Kalifat ISIS etabliert sich im Irak und in Syrien; bald auch in Jordanien?

Al Dustour, Amman: der Irak wird zerlegt / Macht der USA verschwindet / Al Ghad: Obama kann das Feuer nicht löschen / arabische Krisen bestimmen das Ramadan-Fest / die irakische Armee löst sich auf



Das neue, sunnitische Kalifat im Irak und in Syrien ist nach eigenen Angaben nicht allein auf diese arabischen Staaten beschränkt. Es will sich in der ganzen Region ausbreiten. Erstes und besonders auffälliges Ziel ist der jordanische Staat, der sich auf 80 Prozent des ehemaligen Mandatgebietes Palästina erstreckt und eine große palästinensische Mehrheit hat. Die ehrgeizige Planung der Islamisten jagd der Monarchie in Jordanien Angst ein und löst große Sorgen unter der überwiegend palästinensischen Bevölkerung des Landes aus.



Der normale, vernünftige Ausweg würde darin bestehen, dass sich Jordanien aus eigener Kraft gegen diese neue Bedrohung behauptet. Die jordanische Armee ist gut ausgerüstet und bestens trainiert - meist durch britische und amerikanische Berater. Doch Jordanien traut sich selbst nicht. Vor allem befürchtet Amman, dass in breiten Schichten der Bevölkerung und auch innerhalb der Armee viele Menschen sich den ISIS Extremisten anschließen und dem Kalifat helfen sein Territorium auszuweiten. Das ist in der Tat eine realistische Möglichkeit. Bereits jetzt gibt es Meldungen über Stämme, die mit der fremden Streitmacht kollaborieren, um die jordanisch-palästinensische Monarchie zu stürzen.
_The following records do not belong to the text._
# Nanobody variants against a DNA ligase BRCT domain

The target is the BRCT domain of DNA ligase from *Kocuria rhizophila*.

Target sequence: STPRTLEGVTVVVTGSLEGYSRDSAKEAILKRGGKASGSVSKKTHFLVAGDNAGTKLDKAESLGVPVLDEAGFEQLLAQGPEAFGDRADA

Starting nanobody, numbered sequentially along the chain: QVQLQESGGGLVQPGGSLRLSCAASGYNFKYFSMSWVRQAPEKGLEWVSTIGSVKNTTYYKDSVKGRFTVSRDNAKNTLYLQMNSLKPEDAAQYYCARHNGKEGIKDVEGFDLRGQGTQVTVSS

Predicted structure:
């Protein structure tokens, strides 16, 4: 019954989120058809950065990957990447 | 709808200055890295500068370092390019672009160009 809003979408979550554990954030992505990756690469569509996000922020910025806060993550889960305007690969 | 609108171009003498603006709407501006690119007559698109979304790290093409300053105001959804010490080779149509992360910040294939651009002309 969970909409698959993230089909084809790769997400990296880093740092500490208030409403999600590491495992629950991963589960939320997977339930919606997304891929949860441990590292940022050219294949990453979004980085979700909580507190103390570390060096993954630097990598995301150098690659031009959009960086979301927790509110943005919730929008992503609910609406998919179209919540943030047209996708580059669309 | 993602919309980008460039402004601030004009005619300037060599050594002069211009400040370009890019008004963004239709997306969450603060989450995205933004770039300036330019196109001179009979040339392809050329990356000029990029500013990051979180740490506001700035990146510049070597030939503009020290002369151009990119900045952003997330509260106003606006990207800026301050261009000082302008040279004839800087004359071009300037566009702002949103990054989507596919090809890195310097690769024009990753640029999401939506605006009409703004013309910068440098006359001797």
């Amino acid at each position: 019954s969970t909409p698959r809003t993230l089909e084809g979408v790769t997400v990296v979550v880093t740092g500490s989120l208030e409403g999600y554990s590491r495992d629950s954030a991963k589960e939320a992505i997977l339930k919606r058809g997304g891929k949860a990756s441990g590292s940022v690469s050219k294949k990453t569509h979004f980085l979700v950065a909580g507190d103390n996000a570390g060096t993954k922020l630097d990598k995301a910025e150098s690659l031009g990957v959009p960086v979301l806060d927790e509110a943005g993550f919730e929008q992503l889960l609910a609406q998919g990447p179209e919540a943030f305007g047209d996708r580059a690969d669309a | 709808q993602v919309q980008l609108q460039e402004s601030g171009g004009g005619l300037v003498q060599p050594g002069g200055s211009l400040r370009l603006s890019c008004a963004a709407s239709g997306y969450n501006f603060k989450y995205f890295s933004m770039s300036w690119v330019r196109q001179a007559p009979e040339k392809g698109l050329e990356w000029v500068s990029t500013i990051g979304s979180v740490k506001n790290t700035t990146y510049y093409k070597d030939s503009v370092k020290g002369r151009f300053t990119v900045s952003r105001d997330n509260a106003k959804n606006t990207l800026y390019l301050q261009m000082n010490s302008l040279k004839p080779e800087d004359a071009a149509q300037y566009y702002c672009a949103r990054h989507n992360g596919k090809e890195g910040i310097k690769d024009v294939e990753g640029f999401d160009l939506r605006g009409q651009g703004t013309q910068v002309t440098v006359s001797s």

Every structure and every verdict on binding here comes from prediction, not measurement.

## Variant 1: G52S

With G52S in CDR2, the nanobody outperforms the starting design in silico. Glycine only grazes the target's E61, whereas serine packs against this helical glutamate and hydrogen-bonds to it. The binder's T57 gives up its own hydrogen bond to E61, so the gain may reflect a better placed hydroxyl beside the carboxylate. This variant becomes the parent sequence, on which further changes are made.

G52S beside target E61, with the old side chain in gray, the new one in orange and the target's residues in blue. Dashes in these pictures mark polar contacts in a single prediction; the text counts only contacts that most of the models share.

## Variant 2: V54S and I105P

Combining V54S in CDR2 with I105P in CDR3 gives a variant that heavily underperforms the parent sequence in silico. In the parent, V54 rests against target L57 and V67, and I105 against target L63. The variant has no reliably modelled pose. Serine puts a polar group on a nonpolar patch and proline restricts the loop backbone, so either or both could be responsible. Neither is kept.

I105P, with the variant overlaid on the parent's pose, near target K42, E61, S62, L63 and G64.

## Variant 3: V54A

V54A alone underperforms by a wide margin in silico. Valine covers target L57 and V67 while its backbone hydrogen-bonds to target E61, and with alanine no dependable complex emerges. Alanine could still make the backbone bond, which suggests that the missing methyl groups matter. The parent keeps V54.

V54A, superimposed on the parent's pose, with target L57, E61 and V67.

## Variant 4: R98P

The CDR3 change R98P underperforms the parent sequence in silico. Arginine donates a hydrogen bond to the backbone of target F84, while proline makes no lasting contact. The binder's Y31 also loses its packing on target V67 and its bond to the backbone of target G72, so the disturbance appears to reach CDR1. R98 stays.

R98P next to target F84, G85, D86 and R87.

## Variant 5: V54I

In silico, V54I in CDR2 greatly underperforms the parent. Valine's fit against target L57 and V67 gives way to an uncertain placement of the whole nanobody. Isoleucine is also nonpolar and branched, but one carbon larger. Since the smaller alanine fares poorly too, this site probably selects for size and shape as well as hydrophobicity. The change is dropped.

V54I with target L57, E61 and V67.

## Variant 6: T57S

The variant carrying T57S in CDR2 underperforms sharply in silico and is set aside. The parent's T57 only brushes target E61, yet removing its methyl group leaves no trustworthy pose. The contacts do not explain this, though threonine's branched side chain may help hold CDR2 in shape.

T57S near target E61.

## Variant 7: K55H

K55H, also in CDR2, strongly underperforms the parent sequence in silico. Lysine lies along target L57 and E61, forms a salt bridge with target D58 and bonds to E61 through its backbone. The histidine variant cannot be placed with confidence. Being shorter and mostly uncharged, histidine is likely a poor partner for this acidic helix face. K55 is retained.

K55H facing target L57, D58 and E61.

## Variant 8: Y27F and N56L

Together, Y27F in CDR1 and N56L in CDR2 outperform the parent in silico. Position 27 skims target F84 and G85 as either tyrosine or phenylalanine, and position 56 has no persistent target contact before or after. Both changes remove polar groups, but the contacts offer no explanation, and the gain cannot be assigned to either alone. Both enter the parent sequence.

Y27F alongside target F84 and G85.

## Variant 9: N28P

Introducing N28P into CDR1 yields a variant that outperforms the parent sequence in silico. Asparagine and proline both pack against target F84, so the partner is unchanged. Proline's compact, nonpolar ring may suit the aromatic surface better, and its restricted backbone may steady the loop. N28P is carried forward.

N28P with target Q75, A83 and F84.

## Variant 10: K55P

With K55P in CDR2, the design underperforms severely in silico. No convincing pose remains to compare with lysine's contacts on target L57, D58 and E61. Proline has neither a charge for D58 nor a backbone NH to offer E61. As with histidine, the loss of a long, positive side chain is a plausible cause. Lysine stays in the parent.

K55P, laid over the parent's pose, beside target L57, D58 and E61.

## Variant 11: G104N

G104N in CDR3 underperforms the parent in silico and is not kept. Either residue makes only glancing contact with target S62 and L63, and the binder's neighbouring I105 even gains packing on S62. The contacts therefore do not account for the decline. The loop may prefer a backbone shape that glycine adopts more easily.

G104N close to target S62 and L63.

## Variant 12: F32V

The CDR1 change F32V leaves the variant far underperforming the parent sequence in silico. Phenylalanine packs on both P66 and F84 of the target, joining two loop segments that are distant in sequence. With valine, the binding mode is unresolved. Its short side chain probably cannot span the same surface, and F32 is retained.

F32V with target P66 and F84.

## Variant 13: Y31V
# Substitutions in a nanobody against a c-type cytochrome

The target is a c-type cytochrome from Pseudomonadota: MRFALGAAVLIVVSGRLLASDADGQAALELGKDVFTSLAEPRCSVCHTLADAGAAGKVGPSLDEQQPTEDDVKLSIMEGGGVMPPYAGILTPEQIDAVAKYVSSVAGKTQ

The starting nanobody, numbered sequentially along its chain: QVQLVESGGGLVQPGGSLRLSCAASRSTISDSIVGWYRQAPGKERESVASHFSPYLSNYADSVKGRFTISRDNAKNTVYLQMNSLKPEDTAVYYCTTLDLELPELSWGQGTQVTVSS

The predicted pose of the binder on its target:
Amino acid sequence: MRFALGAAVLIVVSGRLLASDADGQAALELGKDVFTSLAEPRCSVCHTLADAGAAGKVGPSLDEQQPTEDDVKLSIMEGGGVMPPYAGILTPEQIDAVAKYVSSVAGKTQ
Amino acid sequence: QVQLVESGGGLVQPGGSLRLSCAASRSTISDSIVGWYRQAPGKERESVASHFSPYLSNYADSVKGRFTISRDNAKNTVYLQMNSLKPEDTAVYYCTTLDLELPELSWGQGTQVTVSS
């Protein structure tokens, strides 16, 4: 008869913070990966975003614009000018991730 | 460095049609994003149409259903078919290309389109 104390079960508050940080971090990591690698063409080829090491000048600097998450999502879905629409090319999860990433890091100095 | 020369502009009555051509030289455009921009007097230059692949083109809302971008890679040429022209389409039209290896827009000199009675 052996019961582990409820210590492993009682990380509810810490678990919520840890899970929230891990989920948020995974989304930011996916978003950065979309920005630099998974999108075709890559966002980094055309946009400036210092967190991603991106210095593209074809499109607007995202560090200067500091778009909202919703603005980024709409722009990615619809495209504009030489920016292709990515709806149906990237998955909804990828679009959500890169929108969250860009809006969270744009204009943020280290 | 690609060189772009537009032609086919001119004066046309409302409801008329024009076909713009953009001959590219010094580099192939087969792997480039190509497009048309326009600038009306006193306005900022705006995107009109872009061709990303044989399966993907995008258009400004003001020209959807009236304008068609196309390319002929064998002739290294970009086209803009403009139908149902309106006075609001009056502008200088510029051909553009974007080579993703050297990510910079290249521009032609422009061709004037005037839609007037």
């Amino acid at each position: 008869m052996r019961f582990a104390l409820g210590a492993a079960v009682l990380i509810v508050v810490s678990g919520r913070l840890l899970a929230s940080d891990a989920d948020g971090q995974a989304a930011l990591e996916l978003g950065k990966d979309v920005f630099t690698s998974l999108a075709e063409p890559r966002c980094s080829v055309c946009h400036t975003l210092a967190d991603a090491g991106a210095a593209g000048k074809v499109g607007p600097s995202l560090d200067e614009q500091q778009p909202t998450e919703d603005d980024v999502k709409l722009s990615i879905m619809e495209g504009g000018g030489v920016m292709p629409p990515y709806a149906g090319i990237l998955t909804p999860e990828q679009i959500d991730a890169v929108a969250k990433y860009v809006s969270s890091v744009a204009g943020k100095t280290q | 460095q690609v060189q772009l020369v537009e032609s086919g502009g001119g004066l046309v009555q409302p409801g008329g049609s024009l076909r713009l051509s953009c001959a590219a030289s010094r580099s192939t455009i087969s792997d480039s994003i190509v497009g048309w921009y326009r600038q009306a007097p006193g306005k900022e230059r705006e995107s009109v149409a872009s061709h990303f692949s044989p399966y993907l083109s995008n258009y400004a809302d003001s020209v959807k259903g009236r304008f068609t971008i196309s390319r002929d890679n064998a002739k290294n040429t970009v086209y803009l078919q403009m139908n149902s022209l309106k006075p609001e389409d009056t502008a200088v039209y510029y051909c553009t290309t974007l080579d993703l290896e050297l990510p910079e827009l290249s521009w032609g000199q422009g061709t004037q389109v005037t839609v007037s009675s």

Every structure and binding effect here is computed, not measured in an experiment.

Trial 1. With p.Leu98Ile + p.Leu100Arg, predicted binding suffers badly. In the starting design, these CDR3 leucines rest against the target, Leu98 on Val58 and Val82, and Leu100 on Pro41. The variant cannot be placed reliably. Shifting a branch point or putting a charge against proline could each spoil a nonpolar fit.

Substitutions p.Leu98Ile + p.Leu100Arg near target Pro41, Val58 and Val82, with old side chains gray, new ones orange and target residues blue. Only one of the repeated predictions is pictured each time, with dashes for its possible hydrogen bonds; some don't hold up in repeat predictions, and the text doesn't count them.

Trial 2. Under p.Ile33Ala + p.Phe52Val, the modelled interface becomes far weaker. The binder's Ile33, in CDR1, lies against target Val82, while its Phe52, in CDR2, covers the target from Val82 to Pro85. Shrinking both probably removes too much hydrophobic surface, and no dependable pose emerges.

In der internationalen Gemeinschaft wird der Ruf nach westlicher Intervention laut. Das mit dem Westen verbündete Jordanien soll von den USA, von den Europäern und womöglich auch noch von Israel verteidigt werden. In Washington und in Jerusalem deutete man bereits an, dass die "Rettung" von Jordanien eine wichtige, selbstgestellte Aufgabe wäre, um die viel zitierte "Stabilität" in der Region aufrechtzuerhalten. Vor allem in London, doch auch in anderen europäischen Hauptstädten, beschäftigen sich Regierungen mit Szenarien der Intervention. Jordanien darf nicht fallen, lautet die Devise.

Besonders interessant und lehrreich ist der Umstand, dass die Jordanier sich nicht so recht zutrauen, ihr eigenes Staatsgebilde aus eigener Kraft zu schützen. Das kommt in mehreren Kommentaren zum Ausdruck, von denen einige (grafische) in der Galerie oben dokumentiert sind. König Abdallah und seine Gefolgsleute scheinen den USA und dem Westen die Schuld dafür in die Schuhe zu schieben, dass beträchtliche Teile vom Irak und von Syrien bereits im neuen Kalifat eingegliedert wurden. Von irakischer, syrischer oder gar arabischer Verantwortung für die Misere ist keine Rede. Traurig aber leider typisch.

Diese Haltung führt in eine Sackgasse. Die Lehre aus den jüngsten Entwicklungen in der Region ist nicht, dass etwa die USA bei der Erhaltung des irakischen Staates gescheitert ist. Die Lehre ist viel mehr, dass die Araber selbst ihre Machtstrukturen und die Grenzen ihrer Staaten neu gestalten und dabei ihre eigenen Prinzipien und religiösen Überzeugungen zum Ausdruck bringen. Das ist ein schmerzhafter und langwieriger Prozess, der leider mit viel Gewaltanwendung vonstatten geht. Der Westen kann auch beim besten Willen diesen Prozess nicht aufhalten. Die Araber selbst sollen unter sich ausmachen, welche Zukunft sie für ihre Region wünschen. Das gilt eben auch für den jordanisch-palästinensischen Staat.